The cost of a poor night's sleep - 5 Best Practices to avoid it
Waking up and jumping out of bed is usually the ambition, but the reality is often a long way off. Poor sleep has become an epidemic in our culture, and it's taking a toll on our beauty. If you're not getting enough sleep, it can show on your skin, in the form of dark circles and premature wrinkles. Not to mention, a tired appearance can make you look older than you are. So what's creating negative outcomes for us, and how do we best focus on a positive outcome, and a spring in our step in the morning? Here's 5 best practices to a good night's sleep.
1) Establish a regular sleep schedule and stick to it as much as possible. Our bodies love routines, and when it comes to sleep, that means going to bed and waking up at relatively the same time each day. This will train your body to know when it's time to wind down and when it's time to wake up, making it easier for you to fall asleep—and stay asleep—throughout the night.
2) Make sure your bedroom is conducive to sleep. In order to get deep, restful sleep, your bedroom should be dark, quiet, and cool. Consider investing in blackout curtains or an eye mask if light is an issue. And if noise is keeping you up at night, try using a white noise machine or earplugs to block out unwanted sound. As far as temperature goes, most people find that sleeping in a cool room (around 65 degrees Fahrenheit) is ideal.
3) Avoid caffeine and alcohol before bed. Caffeine is a stimulant that can keep you awake well into the evening hours, so it's best to avoid caffeine after 2pm if possible. And though drinking alcohol before bed may make you feel drowsy at first, it actually disrupts your sleep later on in the night. So it's best to avoid alcohol altogether if you're looking to get a good night's sleep.

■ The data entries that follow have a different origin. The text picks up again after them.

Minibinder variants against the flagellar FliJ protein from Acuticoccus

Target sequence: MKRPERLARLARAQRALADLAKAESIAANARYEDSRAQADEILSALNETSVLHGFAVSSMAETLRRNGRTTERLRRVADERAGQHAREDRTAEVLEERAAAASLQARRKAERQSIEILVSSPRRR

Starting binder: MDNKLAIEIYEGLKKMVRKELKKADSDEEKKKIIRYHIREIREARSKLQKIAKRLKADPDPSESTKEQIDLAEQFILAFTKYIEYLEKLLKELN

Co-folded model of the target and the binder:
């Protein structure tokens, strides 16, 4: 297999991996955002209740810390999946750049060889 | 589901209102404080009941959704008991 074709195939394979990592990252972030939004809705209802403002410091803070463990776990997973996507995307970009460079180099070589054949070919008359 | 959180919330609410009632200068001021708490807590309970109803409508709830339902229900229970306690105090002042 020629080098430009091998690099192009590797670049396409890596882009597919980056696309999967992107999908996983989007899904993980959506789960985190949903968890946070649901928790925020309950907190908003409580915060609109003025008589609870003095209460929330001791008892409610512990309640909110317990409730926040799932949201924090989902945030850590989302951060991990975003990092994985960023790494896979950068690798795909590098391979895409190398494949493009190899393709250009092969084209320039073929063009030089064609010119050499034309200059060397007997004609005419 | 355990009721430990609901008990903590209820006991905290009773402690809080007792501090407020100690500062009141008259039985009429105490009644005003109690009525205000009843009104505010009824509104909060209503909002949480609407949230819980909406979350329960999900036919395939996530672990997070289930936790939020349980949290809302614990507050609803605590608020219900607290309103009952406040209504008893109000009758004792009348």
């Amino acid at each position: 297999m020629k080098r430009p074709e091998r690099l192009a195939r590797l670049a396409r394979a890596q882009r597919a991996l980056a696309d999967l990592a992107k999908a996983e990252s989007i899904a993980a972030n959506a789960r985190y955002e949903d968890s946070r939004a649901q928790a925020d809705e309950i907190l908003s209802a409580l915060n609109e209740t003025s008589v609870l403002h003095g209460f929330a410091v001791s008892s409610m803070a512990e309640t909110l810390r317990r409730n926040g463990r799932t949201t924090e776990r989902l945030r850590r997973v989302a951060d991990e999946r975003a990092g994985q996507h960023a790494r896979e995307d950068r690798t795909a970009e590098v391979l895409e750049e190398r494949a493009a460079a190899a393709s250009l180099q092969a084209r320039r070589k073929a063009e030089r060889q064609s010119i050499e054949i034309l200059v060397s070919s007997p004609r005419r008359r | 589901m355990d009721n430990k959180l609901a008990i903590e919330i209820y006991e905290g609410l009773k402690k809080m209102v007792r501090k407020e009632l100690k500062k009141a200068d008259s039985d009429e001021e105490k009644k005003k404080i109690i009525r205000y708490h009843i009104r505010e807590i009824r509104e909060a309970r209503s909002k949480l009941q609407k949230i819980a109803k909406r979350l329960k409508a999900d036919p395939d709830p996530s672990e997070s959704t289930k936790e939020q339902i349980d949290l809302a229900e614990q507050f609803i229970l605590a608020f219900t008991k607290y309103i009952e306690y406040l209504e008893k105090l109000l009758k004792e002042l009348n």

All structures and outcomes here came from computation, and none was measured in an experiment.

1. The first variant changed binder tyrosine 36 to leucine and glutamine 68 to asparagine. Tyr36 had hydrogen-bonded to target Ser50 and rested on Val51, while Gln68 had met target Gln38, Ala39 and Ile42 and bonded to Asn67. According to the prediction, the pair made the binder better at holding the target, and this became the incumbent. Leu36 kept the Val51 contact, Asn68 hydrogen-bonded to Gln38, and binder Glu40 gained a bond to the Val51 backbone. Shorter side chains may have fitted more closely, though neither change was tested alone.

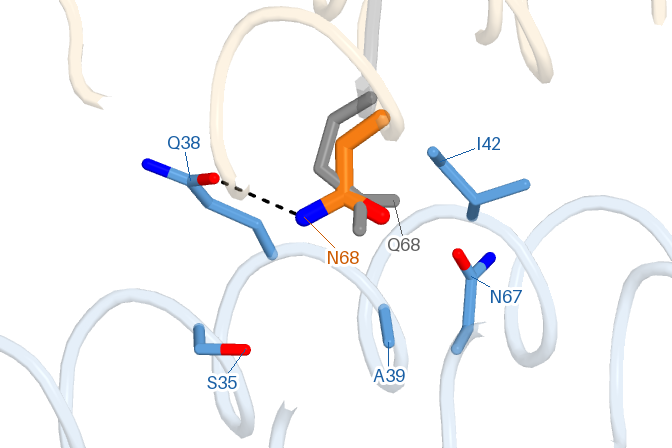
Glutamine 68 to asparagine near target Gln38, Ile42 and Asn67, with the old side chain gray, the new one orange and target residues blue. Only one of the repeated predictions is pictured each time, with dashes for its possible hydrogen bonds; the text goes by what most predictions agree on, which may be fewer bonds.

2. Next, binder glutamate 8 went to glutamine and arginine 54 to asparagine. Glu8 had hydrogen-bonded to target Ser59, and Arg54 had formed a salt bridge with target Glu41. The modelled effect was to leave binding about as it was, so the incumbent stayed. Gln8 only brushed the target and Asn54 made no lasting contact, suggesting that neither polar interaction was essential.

4) Disconnect from electronics at least 30 minutes before bedtime. The bright screens of our electronic devices emit blue light that suppresses melatonin production—the hormone that makes us sleepy—so it's important to disconnect from electronics at least 30 minutes before bedtime in order to give your body ample time to wind down naturally. Instead of scrolling through social media or watching TV before bed, try reading a book or taking some relaxation breaths instead.
5) Practice some form of relaxation before bedtime each night. Whether it's reading or listening to calm music or taking some relaxation breaths, finding a way to relax before bedtime will help prepare your body for sleep. Once you've established a routine that works for you, stick with it as much as possible in order to get the most benefit from it.
If you're not getting enough sleep at night, it can take a toll on your beauty—and your overall health. But by following these simple tips, you can get on track for a better night's sleep—and ultimately feel more rested and refreshed each day.